Торговец бросает на меня сочувственный взгляд.
– Никак не получается завести друзей, херувимчик? – спрашивает он.
Я недовольно морщу нос.
– Перестань меня так называть, – прошу я, усаживаюсь в компьютерное кресло и закидываю ноги на стол.
«Херувимчик». Вызывает ассоциации с пухлыми маленькими ангелами. Это прозвище снова заставляет меня чувствовать себя девчонкой.
Торговец в ответ лишь расслабленно улыбается.
– А кстати, у тебя есть имя? – вспоминаю я.
– Не хочешь говорить о друзьях? – с иронией спрашивает он.
– Это называется «уходить от ответа», – сквозь зубы бросаю я, откидываясь на спинку кресла, – и ты этим тоже не брезгуешь.

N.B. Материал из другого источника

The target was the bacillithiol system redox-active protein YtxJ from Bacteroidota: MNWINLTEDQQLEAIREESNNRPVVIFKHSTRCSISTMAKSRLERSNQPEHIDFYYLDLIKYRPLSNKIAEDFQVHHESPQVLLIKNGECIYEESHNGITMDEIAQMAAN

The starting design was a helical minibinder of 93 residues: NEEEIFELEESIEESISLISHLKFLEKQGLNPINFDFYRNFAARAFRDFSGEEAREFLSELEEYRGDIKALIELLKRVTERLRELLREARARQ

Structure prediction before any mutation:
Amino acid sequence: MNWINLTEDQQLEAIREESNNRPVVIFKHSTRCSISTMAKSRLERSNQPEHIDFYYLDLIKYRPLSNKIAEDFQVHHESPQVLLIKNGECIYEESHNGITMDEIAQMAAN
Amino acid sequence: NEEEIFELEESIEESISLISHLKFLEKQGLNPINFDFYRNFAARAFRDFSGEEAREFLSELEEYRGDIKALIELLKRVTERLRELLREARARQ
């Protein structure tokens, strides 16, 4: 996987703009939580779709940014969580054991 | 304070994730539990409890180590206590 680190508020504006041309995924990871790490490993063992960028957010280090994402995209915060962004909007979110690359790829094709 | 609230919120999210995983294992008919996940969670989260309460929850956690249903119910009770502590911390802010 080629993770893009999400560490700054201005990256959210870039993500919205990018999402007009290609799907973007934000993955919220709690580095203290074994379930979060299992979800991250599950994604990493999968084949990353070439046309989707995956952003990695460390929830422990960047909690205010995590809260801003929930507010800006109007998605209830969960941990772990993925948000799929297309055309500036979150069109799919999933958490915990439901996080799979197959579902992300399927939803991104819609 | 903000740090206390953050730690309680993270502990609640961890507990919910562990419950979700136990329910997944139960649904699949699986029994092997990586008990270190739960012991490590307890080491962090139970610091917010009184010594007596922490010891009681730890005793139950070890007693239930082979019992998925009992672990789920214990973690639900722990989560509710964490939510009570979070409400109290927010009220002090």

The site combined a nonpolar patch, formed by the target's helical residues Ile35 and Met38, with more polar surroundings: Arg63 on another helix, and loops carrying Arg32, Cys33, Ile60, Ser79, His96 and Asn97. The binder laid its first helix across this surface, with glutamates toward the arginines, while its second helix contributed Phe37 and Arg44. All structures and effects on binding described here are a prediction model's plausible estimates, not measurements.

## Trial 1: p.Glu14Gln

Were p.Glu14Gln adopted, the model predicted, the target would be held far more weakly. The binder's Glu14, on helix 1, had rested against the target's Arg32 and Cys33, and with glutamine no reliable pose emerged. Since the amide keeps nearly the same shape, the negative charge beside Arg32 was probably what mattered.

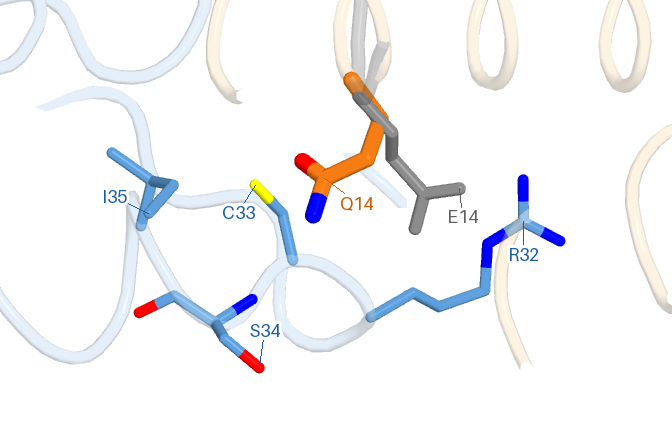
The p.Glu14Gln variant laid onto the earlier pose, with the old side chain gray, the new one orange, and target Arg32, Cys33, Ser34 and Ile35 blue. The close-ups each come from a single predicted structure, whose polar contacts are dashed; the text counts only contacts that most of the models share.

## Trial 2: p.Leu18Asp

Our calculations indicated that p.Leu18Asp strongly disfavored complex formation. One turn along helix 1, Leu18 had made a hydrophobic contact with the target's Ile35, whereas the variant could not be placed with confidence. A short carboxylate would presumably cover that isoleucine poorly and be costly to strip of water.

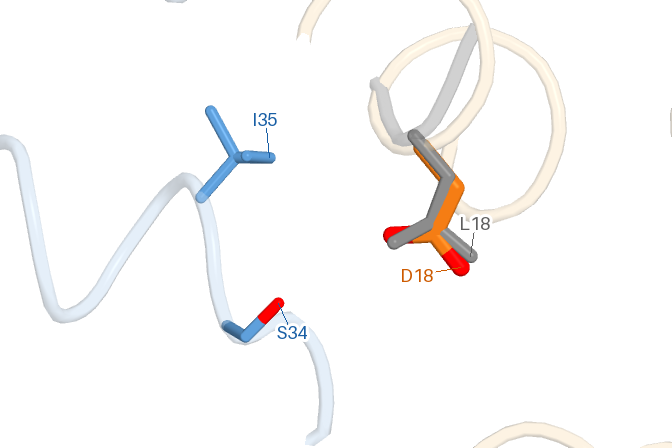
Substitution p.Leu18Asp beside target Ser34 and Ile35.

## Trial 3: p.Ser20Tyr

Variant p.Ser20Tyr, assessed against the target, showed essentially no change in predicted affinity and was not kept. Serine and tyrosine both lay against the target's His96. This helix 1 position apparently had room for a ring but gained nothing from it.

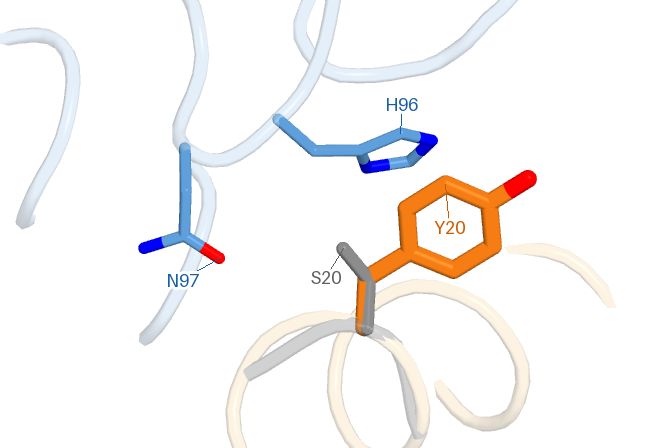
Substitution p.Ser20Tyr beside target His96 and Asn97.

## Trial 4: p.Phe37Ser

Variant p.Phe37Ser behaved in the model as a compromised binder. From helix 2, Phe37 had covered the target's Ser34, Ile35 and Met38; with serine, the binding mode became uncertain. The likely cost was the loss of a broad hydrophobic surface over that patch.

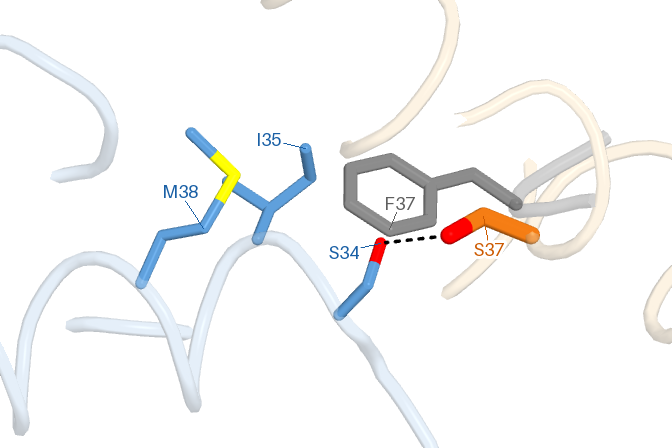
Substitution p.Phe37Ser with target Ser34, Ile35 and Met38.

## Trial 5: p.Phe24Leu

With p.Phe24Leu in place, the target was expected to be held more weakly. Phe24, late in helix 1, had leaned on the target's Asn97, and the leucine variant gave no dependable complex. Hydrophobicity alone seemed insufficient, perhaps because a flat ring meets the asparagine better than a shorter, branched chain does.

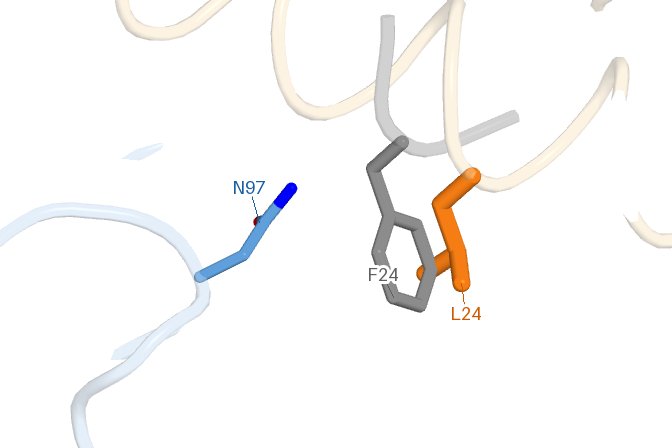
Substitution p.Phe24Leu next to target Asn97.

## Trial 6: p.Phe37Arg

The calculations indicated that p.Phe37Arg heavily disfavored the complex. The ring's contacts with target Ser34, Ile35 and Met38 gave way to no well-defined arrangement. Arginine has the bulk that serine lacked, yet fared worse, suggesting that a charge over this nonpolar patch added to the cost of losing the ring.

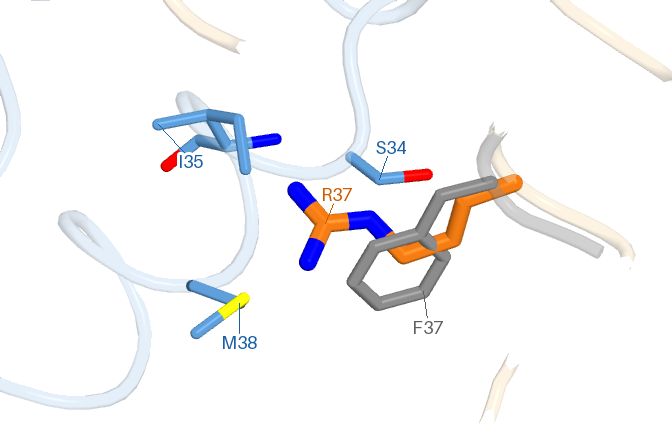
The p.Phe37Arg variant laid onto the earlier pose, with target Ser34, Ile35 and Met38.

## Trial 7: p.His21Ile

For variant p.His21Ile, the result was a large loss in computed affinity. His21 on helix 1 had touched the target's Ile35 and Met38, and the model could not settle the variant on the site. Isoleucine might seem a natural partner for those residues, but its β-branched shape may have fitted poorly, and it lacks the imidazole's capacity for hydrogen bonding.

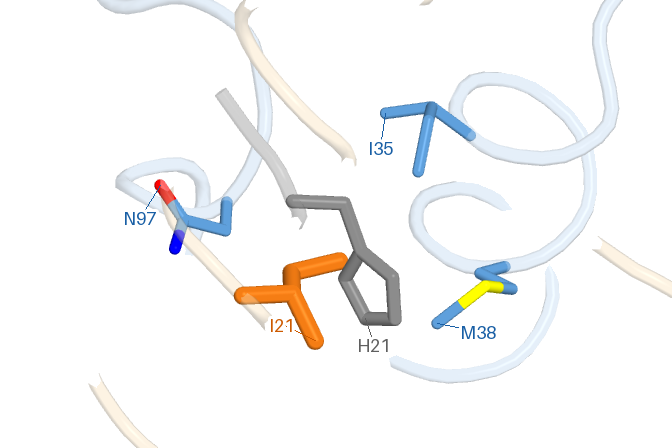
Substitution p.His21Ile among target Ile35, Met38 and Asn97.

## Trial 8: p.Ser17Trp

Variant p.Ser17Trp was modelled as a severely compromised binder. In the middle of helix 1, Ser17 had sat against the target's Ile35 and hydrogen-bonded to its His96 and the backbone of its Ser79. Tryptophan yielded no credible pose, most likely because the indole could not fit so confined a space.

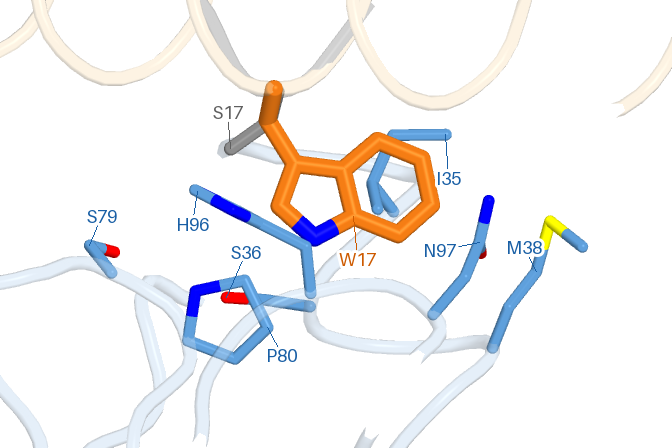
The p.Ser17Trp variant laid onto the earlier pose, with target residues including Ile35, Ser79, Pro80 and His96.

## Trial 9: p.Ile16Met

Торговец по-прежнему улыбается, но избегает смотреть в глаза. Сомневаюсь, что он когда-нибудь признается в этом, но мне начинает казаться, что ему нравится общение со мной. Лично я могу себе признаться в том, что мне нравится его общество. Оно помогает мне держать на расстоянии своих демонов.
– Ты действительно считаешь, что я всем подряд называю свое имя, херувимчик? – С этими словами Торговец берет с тумбочки у кровати какую-то бумажку.
– Прекрати. Меня. Так. Называть.
– А кто такой Джордж? – спрашивает он, читая надпись.
И мне хочется провалиться сквозь землю. Я бросаюсь к нему, выхватываю у него злосчастную записку, комкаю ее в пальцах и швыряю в мусорную корзину.